И вот теперь команда учёных из Института Висса при Гарвардском университете (Wyss Institute) и Гарвардской медицинской школы (HMS) в сотрудничестве с Институтом наук о мозге Аллена (Allen Institute for Brain Science) разработала новый метод, благодаря которому можно определить точное местоположение тысяч матричных и других РНК в живой клетке. Причём параллельно происходит определение последовательности нуклеотидов РНК (секвенирование), которое даёт информацию о том, что именно делает данная конкретная молекула.
Учёные обрабатывали клетки химическими веществами, которые позволяли зафиксировать тысячи РНК на своём месте. Затем исследователи воспользовались технологией полони-секвенирования, а именно флуоресцентным секвенированием РНК «на месте» (FISSEQ), которая была разработана одним из авторов работы доктором Джорджем Чёрчем (George Church).
С помощью специальных ферментов на основе каждой РНК было построено множество соответствующих ей реплик ДНК. Эти реплики оставались рядом с тем местом, где были произведены и объединялись друг с другом в крошечные наношарики. Для того чтобы точно определить положение каждого из них, было необходимо дать им уникальные «адреса».
Здесь к работе подключились доктор Че Хук Ли (Je Hyuk Lee) и аспирант Эван Догерти (Evan Daugharthy).
Молекулярные биологи добавляли в клетки четыре флуоресцентных красителя, каждый из которых соответствовал одному из четырёх нуклеотидов, составляющих цепочку ДНК. По расположению этих молекулярных «лампочек» исследователи определяли последовательность из 30 нуклеотидов, которых было достаточно для создания своеобразного паспорта исходной РНК.
В итоге с помощью электронного микроскопа учёные получили возможность буквально разглядеть «с высоты птичьего полёта» дислокацию 8742 генов одновременно, о чём они сообщили в статье, опубликованной в журнале Science.

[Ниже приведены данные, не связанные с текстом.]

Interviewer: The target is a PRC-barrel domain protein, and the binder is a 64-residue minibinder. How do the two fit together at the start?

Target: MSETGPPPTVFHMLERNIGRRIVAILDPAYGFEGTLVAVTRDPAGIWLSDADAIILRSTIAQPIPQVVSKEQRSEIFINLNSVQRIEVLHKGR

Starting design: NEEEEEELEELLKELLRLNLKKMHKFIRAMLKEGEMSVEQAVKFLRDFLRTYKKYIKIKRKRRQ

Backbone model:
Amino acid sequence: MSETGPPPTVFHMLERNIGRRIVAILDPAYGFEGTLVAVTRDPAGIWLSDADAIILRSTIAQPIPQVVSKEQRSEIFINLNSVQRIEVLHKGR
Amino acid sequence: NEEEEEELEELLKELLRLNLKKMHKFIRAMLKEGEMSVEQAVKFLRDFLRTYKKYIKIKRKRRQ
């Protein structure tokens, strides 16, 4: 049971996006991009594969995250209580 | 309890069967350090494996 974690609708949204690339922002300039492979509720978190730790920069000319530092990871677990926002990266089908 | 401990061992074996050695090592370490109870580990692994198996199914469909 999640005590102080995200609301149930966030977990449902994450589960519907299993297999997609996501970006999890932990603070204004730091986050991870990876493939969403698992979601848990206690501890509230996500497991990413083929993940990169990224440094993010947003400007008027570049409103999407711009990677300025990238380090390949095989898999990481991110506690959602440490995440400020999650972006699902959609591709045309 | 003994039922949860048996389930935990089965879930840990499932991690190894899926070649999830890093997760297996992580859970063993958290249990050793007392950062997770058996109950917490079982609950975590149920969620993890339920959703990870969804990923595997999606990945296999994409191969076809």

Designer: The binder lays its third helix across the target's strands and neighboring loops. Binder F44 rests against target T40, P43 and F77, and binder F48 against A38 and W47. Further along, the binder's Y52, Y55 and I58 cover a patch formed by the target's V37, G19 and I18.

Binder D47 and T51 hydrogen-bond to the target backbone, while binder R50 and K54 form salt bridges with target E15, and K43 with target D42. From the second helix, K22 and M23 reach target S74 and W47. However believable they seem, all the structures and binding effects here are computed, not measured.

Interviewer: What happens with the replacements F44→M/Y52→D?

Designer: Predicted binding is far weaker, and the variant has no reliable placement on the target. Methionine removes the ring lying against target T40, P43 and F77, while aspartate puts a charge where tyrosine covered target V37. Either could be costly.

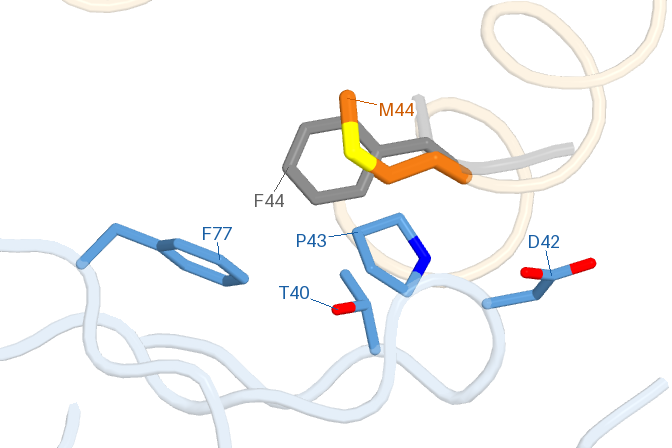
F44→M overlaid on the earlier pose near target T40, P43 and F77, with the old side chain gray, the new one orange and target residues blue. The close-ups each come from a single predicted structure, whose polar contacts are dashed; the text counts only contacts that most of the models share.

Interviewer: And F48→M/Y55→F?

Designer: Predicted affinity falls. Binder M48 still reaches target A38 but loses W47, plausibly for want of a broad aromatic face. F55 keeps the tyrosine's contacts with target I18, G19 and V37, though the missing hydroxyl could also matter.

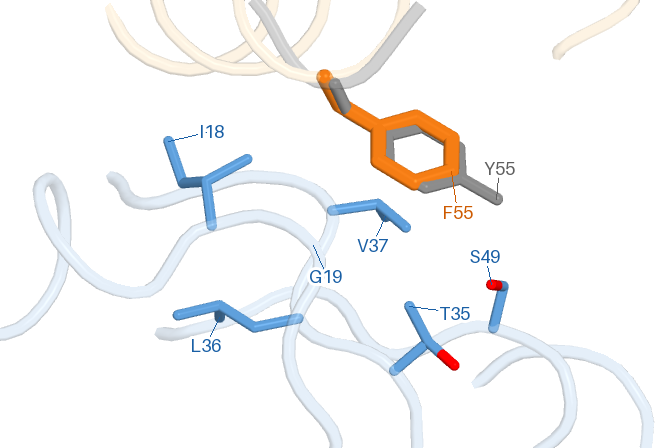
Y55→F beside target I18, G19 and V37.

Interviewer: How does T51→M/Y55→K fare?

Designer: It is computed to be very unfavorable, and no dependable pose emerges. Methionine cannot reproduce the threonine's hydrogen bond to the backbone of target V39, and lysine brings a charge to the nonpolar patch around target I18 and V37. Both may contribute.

Как сообщается в пресс-релизе Института Висса, для тестирования своего метода исследователи создали в чашке Петри имитацию раны и проследили дальнейшую миграцию и взаимодействие клеток. Оказалось, что на краю разрыва работают 12 из 6880 генов, активность которых либо гораздо больше, либо гораздо меньше, чем в тех клетках, которые не участвуют в процессе «заживления». Эксперимент наглядно показал, что таким способом можно обнаружить новые маркеры поражённой ткани, а также новые мишени для направленной молекулярной терапии.
Разработанный метод имеет большое значение для развития молекулярной биологии. Учёные надеются, что он поможет понять, как именно функционирует здоровая клетка и что становится причиной развития разнообразных болезней. В частности, с помощью FISSEQ исследователи надеются разобраться в причинах возникновения раковых заболеваний и найти способ их диагностирования на ранних стадиях. По мнению специалистов, ключом к успеху здесь станет понимание механизмов изменений во внутриклеточных и межклеточных взаимодействиях.
Кроме этого учёные рассчитывают увидеть, каким образом происходят трансформации в тканях в процессе эмбрионального развития и планируют построить трёхмерную карту нейронов головного мозга.